RECORDS FOR THE TASK -
-- -- --

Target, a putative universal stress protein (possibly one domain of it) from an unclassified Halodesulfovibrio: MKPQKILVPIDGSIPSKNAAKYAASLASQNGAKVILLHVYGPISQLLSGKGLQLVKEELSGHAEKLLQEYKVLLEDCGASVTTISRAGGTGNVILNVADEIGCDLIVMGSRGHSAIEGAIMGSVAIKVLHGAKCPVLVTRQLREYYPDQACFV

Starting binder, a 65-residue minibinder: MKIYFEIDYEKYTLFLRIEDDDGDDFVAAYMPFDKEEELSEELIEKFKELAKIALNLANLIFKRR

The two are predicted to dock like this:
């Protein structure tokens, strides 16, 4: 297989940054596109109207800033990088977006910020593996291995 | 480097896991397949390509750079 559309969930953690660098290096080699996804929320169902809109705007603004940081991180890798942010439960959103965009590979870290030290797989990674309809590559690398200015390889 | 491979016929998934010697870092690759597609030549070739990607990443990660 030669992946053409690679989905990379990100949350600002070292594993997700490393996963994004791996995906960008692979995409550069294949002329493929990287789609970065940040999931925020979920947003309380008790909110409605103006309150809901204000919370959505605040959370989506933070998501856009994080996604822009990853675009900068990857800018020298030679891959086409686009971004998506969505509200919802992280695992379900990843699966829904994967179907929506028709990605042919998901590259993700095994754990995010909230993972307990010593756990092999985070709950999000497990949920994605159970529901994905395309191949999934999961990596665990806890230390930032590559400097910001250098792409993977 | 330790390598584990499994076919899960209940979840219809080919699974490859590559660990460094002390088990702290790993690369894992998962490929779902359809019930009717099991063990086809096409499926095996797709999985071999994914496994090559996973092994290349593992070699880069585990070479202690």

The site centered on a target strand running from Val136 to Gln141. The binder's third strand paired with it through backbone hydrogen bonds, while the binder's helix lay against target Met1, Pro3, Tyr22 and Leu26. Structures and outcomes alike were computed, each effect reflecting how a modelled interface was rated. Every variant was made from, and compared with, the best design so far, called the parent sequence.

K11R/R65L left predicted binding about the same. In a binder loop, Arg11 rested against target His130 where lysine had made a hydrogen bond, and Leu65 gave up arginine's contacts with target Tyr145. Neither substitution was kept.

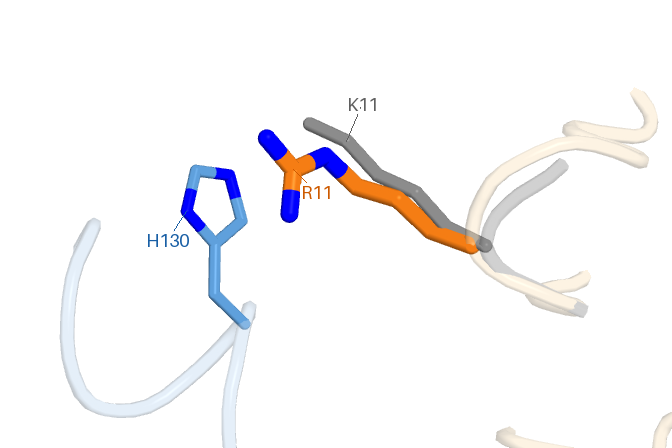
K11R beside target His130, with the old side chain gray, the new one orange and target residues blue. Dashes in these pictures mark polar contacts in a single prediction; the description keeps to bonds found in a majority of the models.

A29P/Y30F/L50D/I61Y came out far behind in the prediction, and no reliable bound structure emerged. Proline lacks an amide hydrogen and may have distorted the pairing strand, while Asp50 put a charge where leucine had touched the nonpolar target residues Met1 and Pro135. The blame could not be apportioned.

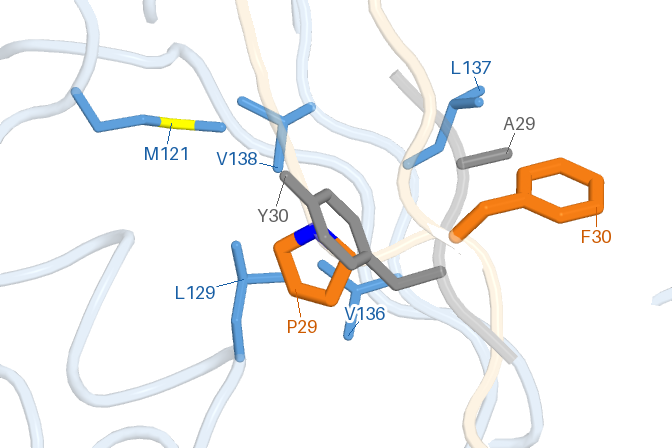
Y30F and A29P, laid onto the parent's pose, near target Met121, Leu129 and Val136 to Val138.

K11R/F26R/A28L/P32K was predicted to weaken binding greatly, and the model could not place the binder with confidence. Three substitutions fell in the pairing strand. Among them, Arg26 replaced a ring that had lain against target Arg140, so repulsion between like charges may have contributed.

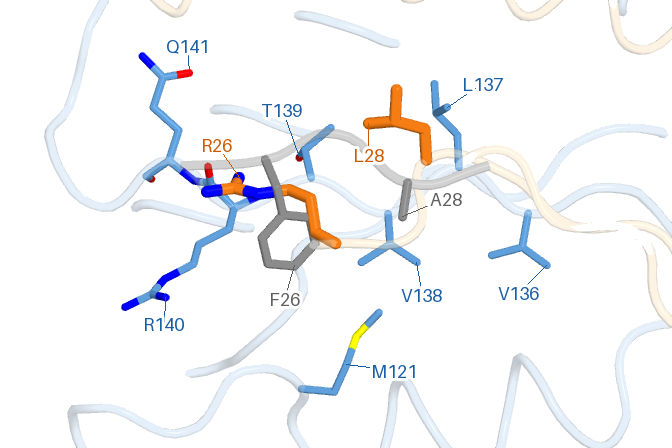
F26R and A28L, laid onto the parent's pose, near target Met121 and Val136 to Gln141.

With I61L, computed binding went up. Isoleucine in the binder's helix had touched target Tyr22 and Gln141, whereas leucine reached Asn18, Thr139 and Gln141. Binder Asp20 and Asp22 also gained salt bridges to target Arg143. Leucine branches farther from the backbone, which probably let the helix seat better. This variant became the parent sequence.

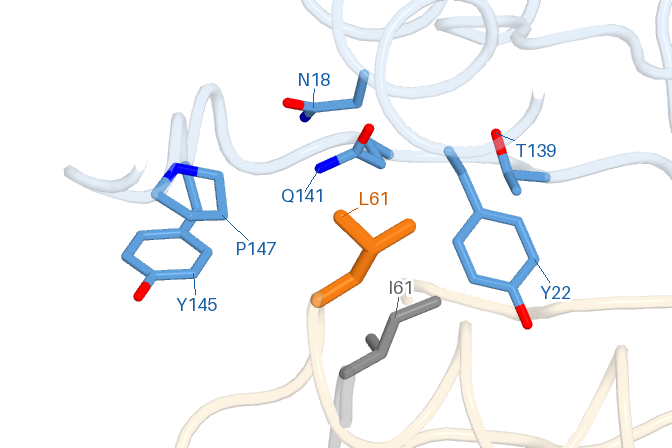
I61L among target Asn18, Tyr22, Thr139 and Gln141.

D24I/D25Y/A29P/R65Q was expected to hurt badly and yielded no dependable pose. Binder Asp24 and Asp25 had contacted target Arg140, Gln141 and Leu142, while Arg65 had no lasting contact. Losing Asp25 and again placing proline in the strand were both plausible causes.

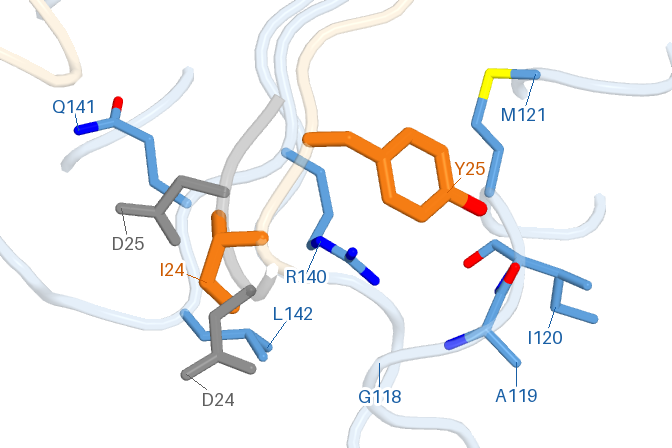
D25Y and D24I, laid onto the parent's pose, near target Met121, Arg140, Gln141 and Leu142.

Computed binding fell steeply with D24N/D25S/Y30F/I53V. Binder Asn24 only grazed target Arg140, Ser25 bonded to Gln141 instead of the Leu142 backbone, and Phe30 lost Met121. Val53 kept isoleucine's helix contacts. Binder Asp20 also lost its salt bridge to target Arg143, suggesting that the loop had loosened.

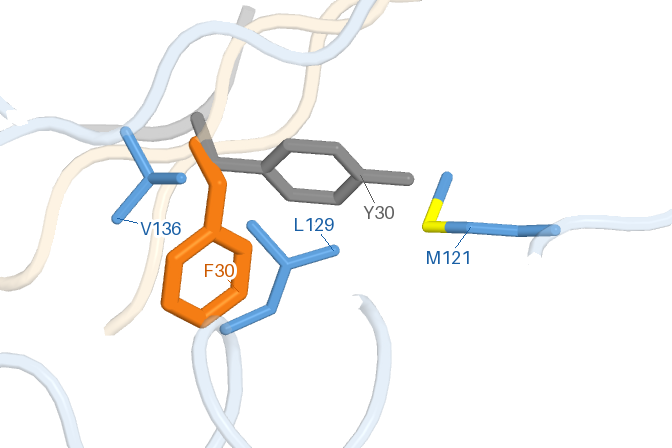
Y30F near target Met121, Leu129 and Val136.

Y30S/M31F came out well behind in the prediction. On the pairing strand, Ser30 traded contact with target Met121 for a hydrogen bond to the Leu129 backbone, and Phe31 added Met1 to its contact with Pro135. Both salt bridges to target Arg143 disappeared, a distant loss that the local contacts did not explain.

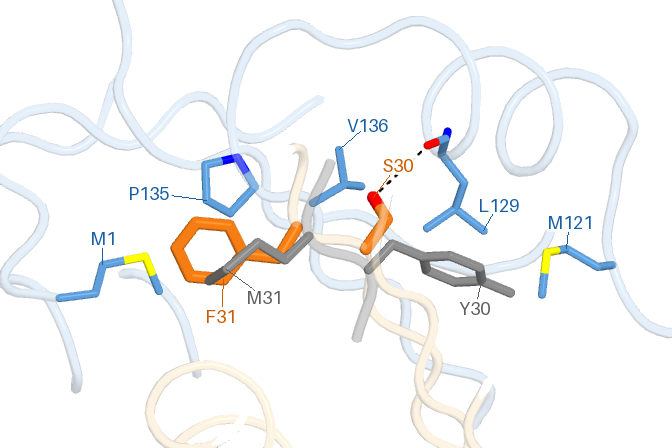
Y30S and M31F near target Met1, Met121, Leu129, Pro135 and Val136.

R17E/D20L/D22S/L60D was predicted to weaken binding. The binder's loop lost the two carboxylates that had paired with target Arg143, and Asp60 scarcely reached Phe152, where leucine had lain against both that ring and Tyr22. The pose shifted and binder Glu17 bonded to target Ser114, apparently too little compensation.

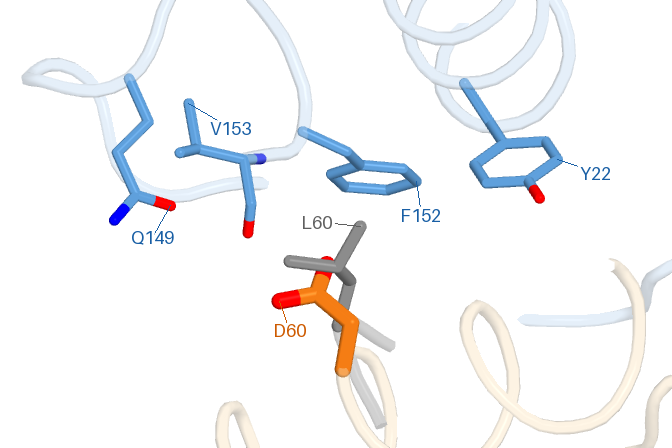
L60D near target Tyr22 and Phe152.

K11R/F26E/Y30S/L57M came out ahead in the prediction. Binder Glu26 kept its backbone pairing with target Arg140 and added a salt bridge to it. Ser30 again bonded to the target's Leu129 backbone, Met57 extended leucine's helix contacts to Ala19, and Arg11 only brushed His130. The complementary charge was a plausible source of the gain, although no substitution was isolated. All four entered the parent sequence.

-- -- --

DIRECTIONS - Write out exactly the lines of the entries above that run from the line containing "L60D near target Tyr22 and Phe152." through the last line, including both.

RESULT OF THIS EXERCISE -
L60D near target Tyr22 and Phe152.

K11R/F26E/Y30S/L57M came out ahead in the prediction. Binder Glu26 kept its backbone pairing with target Arg140 and added a salt bridge to it. Ser30 again bonded to the target's Leu129 backbone, Met57 extended leucine's helix contacts to Ala19, and Arg11 only brushed His130. The complementary charge was a plausible source of the gain, although no substitution was isolated. All four entered the parent sequence.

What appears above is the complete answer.